Items from a data source:
#####

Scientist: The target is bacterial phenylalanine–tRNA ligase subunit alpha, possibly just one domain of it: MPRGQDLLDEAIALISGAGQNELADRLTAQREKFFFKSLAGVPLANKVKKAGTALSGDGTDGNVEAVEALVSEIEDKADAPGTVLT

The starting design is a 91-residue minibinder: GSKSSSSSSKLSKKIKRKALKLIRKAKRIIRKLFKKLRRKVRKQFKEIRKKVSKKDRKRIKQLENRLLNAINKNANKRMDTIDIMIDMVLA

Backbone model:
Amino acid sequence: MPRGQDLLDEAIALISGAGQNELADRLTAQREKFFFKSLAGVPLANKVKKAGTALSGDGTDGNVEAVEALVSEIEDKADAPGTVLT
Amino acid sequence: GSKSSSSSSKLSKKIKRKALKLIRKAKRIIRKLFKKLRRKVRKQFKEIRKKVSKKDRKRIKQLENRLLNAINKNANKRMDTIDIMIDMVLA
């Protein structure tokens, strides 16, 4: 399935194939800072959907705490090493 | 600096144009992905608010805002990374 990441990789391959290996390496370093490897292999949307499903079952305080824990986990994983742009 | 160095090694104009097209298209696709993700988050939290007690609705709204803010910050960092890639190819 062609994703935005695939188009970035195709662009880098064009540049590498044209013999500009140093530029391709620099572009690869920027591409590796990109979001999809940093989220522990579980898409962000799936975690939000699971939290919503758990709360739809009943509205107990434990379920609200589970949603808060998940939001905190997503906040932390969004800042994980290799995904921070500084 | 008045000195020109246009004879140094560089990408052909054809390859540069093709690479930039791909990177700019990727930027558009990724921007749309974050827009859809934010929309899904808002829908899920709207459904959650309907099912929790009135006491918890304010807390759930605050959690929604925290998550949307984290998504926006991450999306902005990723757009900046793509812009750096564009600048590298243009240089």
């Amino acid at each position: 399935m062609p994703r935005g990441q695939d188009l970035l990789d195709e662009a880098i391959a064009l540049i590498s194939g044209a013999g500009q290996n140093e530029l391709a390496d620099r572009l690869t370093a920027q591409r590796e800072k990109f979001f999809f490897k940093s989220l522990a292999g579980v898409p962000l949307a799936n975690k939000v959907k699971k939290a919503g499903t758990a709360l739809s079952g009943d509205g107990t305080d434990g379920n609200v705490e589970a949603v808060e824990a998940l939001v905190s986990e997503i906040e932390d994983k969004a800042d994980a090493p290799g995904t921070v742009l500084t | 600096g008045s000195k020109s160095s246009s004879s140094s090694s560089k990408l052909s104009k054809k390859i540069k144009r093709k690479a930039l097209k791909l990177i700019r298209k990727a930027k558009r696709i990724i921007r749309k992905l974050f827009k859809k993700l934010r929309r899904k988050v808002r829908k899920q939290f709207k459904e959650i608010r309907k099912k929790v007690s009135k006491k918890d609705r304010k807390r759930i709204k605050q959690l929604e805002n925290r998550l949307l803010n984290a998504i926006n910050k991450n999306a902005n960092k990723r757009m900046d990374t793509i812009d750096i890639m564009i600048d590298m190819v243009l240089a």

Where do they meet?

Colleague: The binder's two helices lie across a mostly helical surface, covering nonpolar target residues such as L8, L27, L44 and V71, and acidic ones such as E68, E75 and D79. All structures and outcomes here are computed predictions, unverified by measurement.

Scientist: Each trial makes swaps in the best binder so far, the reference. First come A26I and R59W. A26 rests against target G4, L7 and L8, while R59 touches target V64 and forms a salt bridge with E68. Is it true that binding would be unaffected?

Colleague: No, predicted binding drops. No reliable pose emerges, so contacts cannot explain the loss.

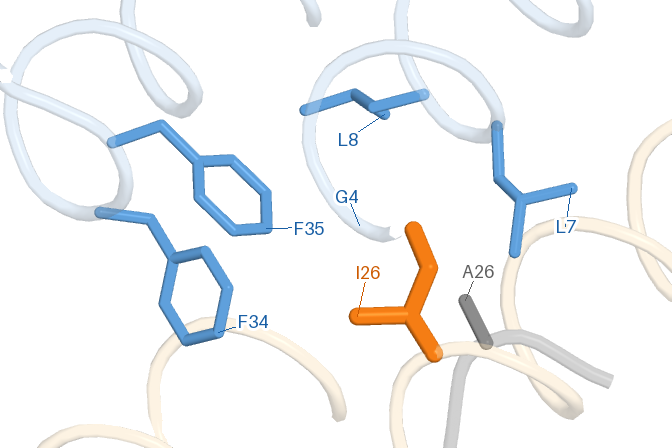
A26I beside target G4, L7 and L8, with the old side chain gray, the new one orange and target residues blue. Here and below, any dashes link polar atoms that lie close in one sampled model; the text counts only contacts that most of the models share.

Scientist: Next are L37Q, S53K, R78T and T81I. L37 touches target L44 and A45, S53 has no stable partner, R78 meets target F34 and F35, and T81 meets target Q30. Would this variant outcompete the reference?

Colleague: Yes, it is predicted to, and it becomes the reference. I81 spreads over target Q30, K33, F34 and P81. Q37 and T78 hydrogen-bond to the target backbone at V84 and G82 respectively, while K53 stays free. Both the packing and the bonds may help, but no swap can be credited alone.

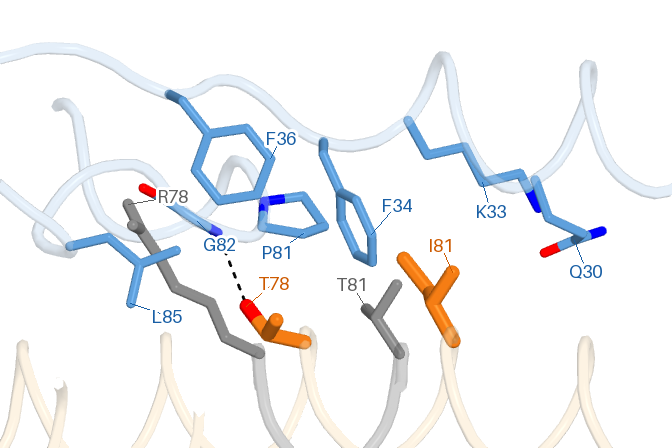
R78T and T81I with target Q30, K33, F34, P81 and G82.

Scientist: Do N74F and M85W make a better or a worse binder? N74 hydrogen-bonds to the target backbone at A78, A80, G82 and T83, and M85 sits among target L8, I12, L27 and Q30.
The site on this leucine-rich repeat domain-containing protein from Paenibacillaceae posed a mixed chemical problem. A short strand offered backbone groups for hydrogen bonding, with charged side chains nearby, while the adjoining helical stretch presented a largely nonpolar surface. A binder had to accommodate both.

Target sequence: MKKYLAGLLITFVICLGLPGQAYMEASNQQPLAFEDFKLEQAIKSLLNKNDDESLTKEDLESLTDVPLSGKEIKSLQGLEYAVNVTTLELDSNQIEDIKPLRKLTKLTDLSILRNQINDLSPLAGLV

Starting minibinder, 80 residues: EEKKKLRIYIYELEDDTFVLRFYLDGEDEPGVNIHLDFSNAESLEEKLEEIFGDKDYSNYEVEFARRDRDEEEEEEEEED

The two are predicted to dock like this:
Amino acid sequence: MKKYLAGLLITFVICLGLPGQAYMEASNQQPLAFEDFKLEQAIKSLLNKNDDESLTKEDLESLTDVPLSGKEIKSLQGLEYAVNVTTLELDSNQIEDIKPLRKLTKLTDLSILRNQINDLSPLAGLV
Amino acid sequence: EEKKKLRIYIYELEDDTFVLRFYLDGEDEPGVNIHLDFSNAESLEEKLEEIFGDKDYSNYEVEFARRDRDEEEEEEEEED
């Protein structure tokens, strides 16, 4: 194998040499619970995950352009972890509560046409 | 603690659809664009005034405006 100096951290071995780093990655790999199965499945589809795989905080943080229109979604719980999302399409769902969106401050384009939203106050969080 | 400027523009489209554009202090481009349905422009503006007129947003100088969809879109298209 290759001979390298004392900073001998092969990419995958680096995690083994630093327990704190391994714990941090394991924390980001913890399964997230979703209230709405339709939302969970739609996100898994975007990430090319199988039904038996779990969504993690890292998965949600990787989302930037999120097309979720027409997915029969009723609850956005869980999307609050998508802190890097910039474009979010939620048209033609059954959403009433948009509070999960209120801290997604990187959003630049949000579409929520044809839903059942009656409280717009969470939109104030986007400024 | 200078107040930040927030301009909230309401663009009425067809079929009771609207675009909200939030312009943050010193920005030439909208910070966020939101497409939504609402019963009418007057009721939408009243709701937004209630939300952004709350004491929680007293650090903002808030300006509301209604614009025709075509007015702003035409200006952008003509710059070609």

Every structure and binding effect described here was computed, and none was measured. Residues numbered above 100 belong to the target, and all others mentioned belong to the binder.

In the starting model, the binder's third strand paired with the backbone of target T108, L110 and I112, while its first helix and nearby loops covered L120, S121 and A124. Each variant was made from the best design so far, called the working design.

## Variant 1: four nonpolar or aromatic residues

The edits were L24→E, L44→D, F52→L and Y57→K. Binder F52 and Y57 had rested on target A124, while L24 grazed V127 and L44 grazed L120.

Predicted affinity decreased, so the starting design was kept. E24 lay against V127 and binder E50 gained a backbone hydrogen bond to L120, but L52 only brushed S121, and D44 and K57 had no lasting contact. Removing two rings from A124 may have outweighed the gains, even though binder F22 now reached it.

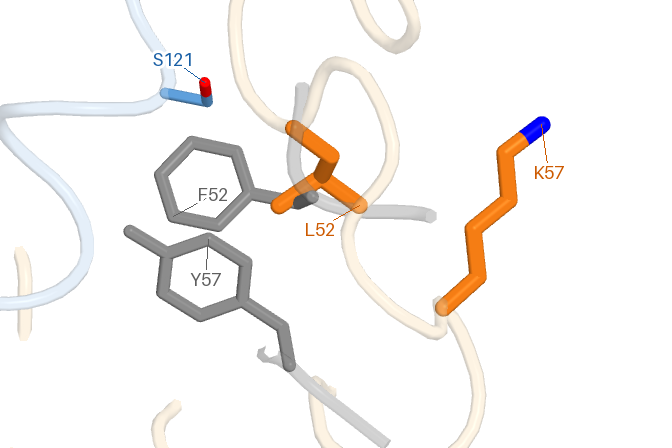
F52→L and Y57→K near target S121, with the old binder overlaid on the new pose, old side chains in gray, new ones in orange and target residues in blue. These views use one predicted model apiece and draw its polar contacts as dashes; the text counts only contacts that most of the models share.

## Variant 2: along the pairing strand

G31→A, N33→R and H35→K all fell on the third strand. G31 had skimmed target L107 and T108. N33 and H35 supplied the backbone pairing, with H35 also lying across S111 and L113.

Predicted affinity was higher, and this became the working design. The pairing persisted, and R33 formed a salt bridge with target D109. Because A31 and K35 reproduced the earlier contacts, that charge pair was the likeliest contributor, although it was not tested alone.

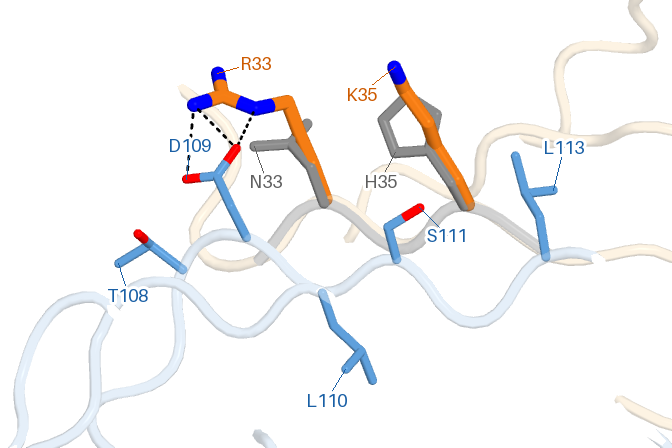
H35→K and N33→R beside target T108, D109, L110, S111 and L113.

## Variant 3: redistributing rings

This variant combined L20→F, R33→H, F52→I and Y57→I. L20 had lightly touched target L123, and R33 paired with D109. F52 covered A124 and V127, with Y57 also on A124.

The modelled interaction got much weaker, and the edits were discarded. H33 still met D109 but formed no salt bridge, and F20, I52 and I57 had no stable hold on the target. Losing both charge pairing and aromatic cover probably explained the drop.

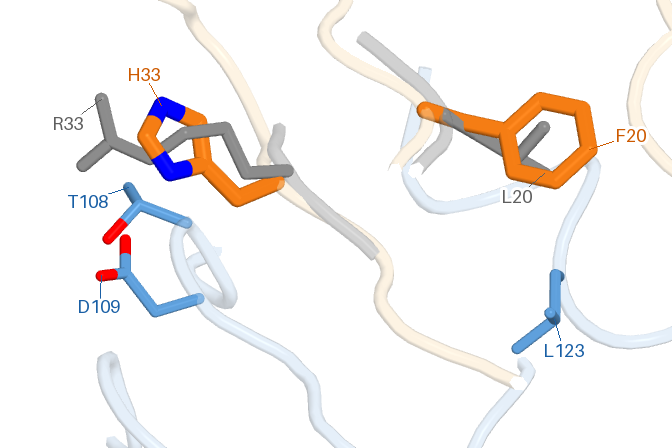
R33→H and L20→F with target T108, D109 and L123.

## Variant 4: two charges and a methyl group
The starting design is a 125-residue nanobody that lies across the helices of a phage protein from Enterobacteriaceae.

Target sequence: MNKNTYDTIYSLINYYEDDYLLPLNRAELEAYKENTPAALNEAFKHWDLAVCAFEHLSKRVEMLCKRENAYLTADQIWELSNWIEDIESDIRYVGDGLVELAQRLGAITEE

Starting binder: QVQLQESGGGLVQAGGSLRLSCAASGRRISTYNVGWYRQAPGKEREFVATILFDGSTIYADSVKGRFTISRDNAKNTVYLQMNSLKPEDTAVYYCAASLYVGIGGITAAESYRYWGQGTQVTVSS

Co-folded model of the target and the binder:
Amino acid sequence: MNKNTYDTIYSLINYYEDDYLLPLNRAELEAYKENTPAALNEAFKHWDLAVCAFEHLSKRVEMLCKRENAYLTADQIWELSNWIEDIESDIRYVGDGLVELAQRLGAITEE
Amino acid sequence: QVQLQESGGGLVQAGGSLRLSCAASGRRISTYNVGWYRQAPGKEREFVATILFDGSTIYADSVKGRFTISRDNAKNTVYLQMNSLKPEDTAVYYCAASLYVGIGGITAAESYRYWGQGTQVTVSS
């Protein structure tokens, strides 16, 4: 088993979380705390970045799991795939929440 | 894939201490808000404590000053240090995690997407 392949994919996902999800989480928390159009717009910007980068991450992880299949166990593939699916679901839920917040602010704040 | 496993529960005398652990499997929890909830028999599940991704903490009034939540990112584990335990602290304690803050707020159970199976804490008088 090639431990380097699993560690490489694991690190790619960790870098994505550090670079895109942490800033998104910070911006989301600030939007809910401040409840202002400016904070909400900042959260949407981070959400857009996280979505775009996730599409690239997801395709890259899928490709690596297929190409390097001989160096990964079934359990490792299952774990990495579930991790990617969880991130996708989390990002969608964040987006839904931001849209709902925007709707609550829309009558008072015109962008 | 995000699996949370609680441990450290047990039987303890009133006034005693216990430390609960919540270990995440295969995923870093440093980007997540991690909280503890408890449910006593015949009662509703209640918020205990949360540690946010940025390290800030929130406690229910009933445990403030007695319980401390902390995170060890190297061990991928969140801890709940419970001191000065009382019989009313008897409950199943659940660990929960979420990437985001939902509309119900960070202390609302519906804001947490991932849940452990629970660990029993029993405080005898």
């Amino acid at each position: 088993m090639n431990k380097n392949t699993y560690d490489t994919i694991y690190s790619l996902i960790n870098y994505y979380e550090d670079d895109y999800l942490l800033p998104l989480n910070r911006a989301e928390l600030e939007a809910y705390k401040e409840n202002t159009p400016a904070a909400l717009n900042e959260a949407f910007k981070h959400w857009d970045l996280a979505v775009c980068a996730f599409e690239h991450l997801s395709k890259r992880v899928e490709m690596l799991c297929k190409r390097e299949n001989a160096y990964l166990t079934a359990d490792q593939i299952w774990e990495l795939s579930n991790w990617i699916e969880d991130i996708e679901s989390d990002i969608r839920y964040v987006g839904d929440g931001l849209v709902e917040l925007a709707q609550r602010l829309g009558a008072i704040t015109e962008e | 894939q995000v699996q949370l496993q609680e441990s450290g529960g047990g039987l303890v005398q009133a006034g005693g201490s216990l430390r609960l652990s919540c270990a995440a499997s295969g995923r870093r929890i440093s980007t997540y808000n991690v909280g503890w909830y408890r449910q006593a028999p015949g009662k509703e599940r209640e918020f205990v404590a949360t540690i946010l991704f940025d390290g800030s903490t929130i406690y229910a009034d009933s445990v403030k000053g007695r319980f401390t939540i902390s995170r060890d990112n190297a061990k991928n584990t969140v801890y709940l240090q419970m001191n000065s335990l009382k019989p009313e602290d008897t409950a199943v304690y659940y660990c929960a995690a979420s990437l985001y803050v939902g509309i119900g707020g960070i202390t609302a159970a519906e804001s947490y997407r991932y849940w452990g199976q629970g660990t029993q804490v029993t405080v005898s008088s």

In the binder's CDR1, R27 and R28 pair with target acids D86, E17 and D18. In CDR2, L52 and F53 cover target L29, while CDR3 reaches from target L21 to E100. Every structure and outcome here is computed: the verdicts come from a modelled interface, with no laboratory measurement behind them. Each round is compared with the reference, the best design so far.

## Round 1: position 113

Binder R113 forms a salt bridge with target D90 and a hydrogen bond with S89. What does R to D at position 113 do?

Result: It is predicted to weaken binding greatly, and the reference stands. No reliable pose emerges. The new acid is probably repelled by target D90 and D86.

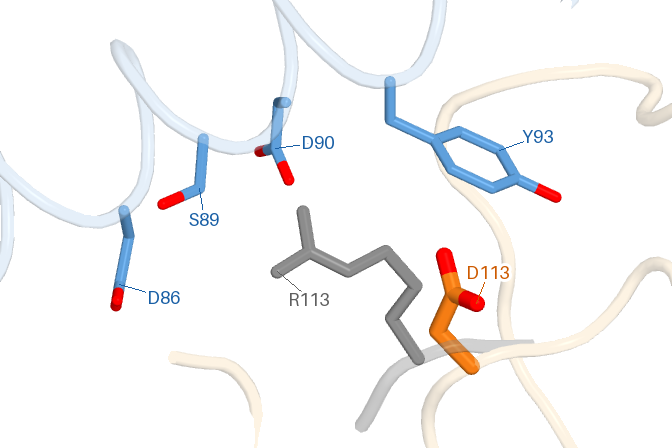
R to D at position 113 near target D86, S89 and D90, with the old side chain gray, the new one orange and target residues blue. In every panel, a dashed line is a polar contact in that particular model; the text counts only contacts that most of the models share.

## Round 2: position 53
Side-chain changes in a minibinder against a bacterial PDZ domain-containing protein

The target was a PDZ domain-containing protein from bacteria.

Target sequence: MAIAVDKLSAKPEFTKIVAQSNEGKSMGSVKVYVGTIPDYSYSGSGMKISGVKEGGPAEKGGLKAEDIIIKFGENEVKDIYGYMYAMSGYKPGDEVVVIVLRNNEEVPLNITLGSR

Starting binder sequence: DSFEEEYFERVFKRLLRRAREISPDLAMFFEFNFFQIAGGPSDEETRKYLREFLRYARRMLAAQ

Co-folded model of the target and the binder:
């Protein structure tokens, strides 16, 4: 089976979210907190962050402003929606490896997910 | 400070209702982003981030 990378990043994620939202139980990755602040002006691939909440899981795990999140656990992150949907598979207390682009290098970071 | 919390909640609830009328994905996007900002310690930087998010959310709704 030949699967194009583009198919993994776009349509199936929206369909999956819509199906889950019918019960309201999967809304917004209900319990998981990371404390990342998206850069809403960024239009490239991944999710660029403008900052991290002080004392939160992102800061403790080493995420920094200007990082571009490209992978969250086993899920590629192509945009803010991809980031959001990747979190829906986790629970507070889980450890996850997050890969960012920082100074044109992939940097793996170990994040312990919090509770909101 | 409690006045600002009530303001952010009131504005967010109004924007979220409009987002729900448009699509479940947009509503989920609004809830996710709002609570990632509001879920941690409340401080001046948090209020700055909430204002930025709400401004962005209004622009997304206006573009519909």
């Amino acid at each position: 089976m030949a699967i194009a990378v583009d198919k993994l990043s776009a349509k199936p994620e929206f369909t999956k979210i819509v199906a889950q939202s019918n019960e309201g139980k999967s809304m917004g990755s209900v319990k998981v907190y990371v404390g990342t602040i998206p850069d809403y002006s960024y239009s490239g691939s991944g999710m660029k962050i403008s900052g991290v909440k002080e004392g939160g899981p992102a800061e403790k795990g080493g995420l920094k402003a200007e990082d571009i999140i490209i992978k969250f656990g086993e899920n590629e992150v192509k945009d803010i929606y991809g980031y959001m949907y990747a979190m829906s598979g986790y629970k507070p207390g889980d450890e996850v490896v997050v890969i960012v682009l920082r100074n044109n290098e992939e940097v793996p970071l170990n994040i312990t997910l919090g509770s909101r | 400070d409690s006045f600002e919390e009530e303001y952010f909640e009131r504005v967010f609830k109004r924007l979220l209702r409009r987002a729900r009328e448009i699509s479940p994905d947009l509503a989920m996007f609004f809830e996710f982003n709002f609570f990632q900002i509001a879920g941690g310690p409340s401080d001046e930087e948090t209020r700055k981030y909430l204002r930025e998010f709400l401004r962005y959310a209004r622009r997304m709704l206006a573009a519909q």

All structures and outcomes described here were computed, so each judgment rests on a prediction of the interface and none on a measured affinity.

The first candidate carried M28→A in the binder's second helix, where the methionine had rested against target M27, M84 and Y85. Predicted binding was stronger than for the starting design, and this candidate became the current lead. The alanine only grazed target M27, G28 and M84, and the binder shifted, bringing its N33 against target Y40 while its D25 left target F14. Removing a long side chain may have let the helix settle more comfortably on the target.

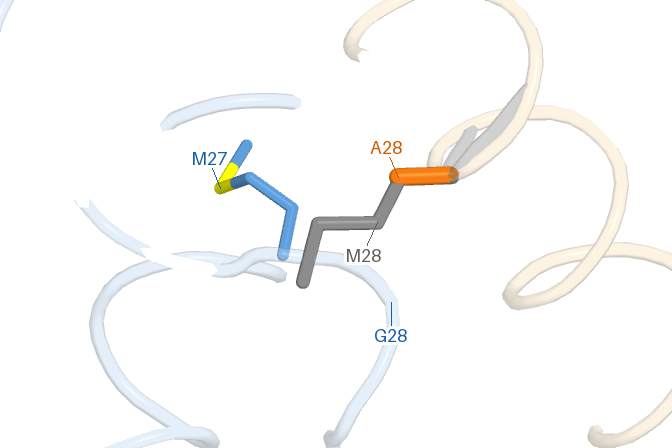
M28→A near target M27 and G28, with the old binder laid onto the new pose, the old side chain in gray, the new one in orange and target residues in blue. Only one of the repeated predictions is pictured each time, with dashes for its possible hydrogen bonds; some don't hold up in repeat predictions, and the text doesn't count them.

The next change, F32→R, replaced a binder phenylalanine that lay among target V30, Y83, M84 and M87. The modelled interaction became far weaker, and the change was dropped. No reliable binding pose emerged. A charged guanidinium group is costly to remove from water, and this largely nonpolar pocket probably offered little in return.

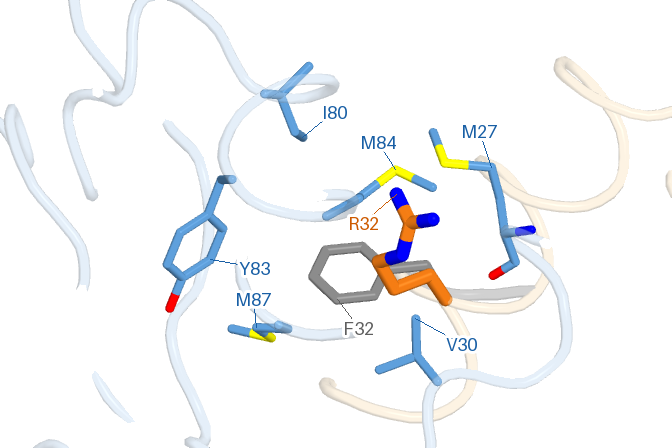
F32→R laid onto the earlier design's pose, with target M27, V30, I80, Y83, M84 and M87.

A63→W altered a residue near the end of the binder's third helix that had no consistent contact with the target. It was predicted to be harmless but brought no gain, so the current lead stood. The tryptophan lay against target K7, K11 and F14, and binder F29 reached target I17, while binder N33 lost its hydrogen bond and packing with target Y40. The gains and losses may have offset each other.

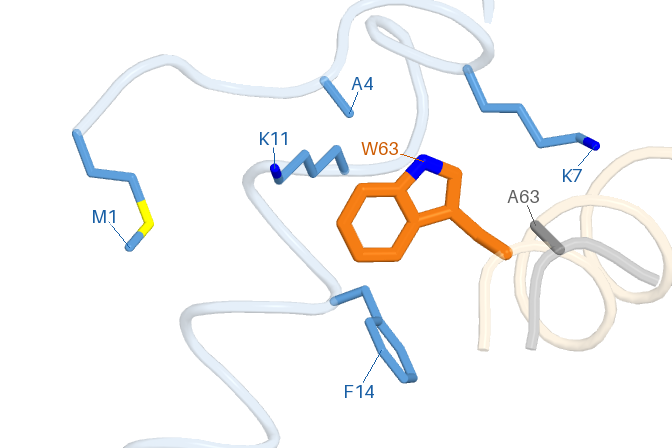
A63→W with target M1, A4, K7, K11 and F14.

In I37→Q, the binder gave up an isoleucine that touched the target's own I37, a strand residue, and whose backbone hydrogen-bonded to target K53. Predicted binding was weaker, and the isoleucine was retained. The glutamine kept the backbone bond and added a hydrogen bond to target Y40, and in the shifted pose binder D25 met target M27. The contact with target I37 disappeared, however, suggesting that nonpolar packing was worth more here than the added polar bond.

#####

## Instructions for the task:
From the data above, copy every line where "rests" appears.

## Your response:
Scientist: Each trial makes swaps in the best binder so far, the reference. First come A26I and R59W. A26 rests against target G4, L7 and L8, while R59 touches target V64 and forms a salt bridge with E68. Is it true that binding would be unaffected?
All structures and outcomes described here were computed, so each judgment rests on a prediction of the interface and none on a measured affinity.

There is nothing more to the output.